芍药花败,我终日守在飞天身边,半步不出无尘苑。白府了书信进不了落府的门,有些机会只有一次,我很小心眼。白夫人虽是白菡萏的亲生母亲,但是她并没有尽到母亲该尽的义务,于我于年幼时的菡萏都没有。屈服于夫君的淫威,不是借口啊,明知前方是火坑,看着自己的女儿被人往里推,不是去拉一把而是顺着那力道再推一把,这样的亲情,罢了。
这几日总是在下雨,淅淅沥沥没完没了得下。窗上的软纱翻卷着冲出窗去,遇着雨帘又慢慢地漾了回来,带着风铃儿旋转。莫邪香气充盈整个厅室,屋外雨落婆娑,屋内铃声婉转,以及经久不息地‘沙沙’声。

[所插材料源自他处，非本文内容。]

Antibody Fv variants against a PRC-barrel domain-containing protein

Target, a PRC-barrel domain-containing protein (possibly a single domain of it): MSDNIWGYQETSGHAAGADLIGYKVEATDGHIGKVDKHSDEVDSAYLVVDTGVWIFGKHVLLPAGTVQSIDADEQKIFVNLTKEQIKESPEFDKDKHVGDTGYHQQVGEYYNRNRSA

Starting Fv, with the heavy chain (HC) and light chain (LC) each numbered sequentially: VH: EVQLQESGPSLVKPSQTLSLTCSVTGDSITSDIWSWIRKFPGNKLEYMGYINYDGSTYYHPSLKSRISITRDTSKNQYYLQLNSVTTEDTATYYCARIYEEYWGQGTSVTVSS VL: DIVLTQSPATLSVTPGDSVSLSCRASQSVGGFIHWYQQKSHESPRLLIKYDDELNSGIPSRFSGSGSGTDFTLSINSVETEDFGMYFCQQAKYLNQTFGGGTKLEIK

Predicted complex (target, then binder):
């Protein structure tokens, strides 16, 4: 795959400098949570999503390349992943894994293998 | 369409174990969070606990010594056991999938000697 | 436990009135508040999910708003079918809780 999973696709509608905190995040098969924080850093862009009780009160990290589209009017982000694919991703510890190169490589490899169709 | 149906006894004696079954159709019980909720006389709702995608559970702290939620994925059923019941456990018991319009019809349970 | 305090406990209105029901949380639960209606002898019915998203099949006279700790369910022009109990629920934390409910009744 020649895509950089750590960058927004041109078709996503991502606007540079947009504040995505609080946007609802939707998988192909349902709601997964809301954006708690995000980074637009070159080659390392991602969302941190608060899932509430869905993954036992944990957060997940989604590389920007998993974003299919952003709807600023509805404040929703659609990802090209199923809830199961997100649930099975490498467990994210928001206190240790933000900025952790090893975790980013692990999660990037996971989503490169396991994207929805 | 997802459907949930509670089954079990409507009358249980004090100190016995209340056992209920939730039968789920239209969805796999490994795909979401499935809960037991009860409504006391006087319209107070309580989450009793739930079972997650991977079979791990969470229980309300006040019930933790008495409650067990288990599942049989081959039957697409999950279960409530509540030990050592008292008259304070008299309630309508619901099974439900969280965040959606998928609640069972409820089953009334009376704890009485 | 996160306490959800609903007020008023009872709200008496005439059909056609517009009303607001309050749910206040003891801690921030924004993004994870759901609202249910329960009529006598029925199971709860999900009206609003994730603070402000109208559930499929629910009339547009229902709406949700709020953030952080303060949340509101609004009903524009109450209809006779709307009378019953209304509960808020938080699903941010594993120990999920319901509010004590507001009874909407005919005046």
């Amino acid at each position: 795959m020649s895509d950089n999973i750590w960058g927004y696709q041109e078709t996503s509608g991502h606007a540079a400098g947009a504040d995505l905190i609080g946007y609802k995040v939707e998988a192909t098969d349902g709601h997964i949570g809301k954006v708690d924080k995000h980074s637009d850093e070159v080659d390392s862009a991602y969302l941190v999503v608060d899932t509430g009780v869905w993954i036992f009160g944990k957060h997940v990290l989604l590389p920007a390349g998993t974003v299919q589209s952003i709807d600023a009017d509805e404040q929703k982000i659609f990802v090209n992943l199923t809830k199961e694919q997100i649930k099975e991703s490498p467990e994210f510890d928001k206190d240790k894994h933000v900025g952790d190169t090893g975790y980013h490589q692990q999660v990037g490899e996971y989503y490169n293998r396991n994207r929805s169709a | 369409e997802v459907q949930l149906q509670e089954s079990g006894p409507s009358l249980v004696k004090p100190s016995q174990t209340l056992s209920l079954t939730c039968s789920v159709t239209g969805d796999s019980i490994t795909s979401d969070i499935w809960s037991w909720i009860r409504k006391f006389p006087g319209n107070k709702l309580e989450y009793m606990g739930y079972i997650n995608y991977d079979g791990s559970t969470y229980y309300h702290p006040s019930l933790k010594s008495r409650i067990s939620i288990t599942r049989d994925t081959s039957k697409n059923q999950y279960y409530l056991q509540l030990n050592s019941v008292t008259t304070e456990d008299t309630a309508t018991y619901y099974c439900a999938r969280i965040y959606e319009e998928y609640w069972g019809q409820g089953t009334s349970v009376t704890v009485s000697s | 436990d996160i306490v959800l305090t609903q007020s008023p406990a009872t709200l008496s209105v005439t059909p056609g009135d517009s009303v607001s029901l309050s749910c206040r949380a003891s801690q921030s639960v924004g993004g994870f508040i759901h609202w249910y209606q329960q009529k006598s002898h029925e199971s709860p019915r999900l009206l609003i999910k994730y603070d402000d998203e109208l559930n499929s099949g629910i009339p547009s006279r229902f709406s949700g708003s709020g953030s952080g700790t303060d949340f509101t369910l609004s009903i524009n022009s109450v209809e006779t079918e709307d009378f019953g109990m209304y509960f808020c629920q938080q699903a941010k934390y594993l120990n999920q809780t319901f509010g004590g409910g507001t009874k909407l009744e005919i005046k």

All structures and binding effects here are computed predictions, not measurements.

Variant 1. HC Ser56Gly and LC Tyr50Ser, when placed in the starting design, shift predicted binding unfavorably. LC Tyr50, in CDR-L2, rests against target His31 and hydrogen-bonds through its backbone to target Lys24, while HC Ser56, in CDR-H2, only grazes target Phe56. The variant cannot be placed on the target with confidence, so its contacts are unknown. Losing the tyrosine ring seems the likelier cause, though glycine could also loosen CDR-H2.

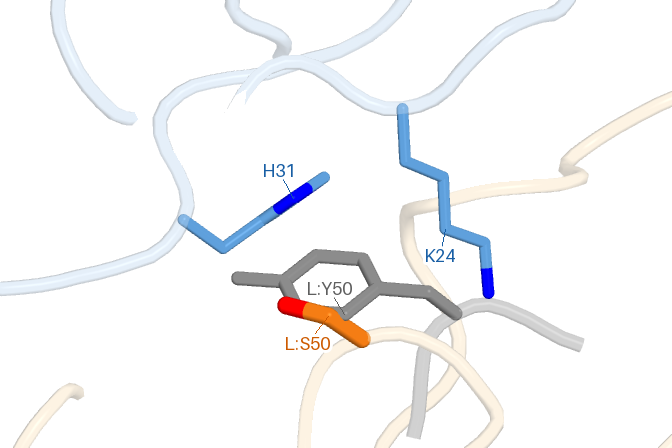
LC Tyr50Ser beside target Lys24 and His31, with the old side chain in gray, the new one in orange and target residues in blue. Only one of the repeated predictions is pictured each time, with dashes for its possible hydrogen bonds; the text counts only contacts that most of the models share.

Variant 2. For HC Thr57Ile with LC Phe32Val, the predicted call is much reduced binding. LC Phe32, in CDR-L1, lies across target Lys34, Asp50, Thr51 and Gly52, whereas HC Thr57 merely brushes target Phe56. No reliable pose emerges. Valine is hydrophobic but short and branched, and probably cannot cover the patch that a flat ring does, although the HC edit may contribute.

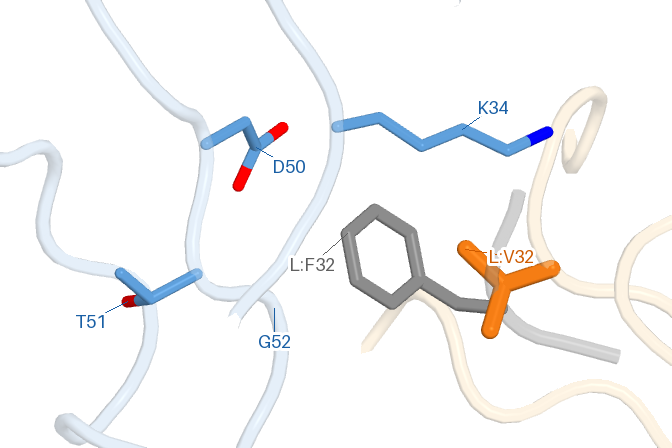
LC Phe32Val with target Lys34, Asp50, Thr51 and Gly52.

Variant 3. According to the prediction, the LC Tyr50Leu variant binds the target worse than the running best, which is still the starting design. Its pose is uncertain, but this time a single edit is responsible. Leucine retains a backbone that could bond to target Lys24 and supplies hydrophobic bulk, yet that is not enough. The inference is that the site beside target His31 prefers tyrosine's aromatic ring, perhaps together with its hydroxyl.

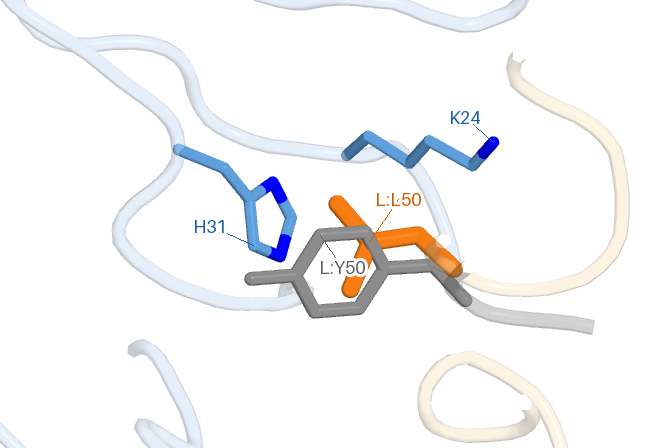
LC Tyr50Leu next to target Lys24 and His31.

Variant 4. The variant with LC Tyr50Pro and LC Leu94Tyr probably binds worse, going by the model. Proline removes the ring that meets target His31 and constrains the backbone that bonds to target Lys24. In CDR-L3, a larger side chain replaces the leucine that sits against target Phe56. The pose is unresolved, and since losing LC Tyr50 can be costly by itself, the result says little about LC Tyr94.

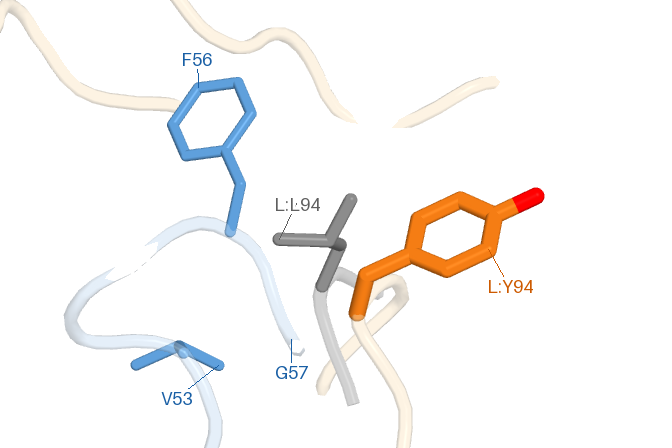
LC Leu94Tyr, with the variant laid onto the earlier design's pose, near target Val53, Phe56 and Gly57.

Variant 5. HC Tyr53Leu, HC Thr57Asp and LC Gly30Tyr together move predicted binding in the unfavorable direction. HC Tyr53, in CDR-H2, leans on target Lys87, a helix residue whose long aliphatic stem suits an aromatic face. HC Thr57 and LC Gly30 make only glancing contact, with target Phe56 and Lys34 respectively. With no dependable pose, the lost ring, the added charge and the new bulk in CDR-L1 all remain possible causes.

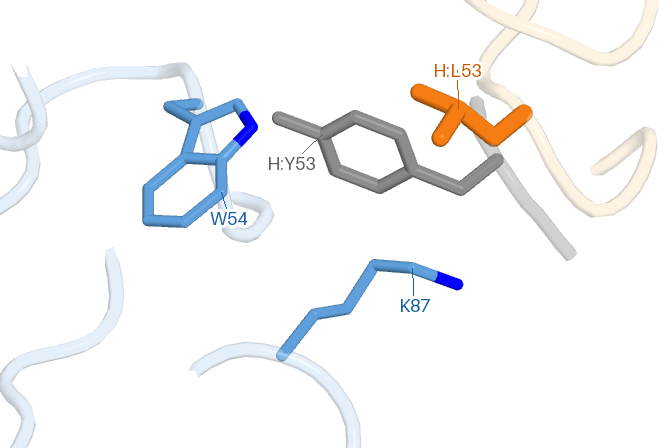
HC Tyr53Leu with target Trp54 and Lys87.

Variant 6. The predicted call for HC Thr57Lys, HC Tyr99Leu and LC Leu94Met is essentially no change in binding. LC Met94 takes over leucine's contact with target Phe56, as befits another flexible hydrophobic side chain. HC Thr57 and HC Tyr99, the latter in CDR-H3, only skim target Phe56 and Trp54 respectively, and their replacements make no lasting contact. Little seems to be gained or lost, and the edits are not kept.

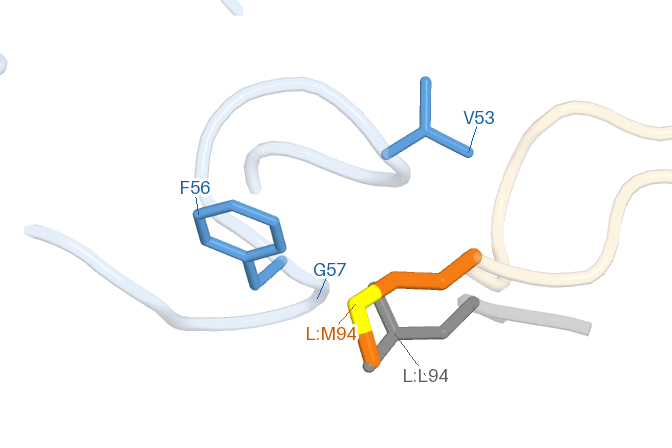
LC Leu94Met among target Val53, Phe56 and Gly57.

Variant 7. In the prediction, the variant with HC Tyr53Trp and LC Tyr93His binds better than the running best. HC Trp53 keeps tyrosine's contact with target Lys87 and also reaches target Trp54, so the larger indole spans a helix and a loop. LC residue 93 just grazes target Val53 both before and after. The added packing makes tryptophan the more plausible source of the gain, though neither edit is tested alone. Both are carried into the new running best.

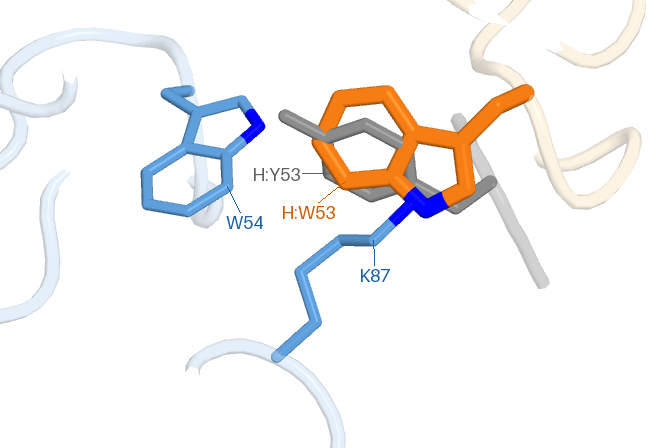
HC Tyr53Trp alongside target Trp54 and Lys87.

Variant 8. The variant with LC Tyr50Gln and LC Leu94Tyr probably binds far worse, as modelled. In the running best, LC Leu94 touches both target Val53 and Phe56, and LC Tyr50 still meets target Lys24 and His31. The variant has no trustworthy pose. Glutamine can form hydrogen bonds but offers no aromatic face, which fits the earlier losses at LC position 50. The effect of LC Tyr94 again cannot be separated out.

专心致志地去做一件事情,就会容易忘记很多事情,仿若吸毒一般,会上瘾。在有限的时间里给予最大限度的享受,我很喜欢,专心致志地研究香料,专心致志地书写《大悲咒》。纤长优美的笔身握在手中,自然而然地平了心,静了气,墨色凝在笔尖,饱满丰腴,触及月白得宣纸一层层晕开。我得字并不算好看,只是这《大悲咒》练得多了,倒也写的秀美安逸。
无尘苑安静得似没有人居住于此,整日里只有两个落府最温柔静好的丫鬟偶尔进出,侍奉着里面的人。落府的管家下人只知主子有令,未经允许不得靠近无尘苑半步,只是下人们多少有些奇怪,两位主子这几日为何总站在落尘苑外,望着苑中某处,却不进去。无尘苑里两个丫头嘴紧得很,苑中的情况半分也不透露。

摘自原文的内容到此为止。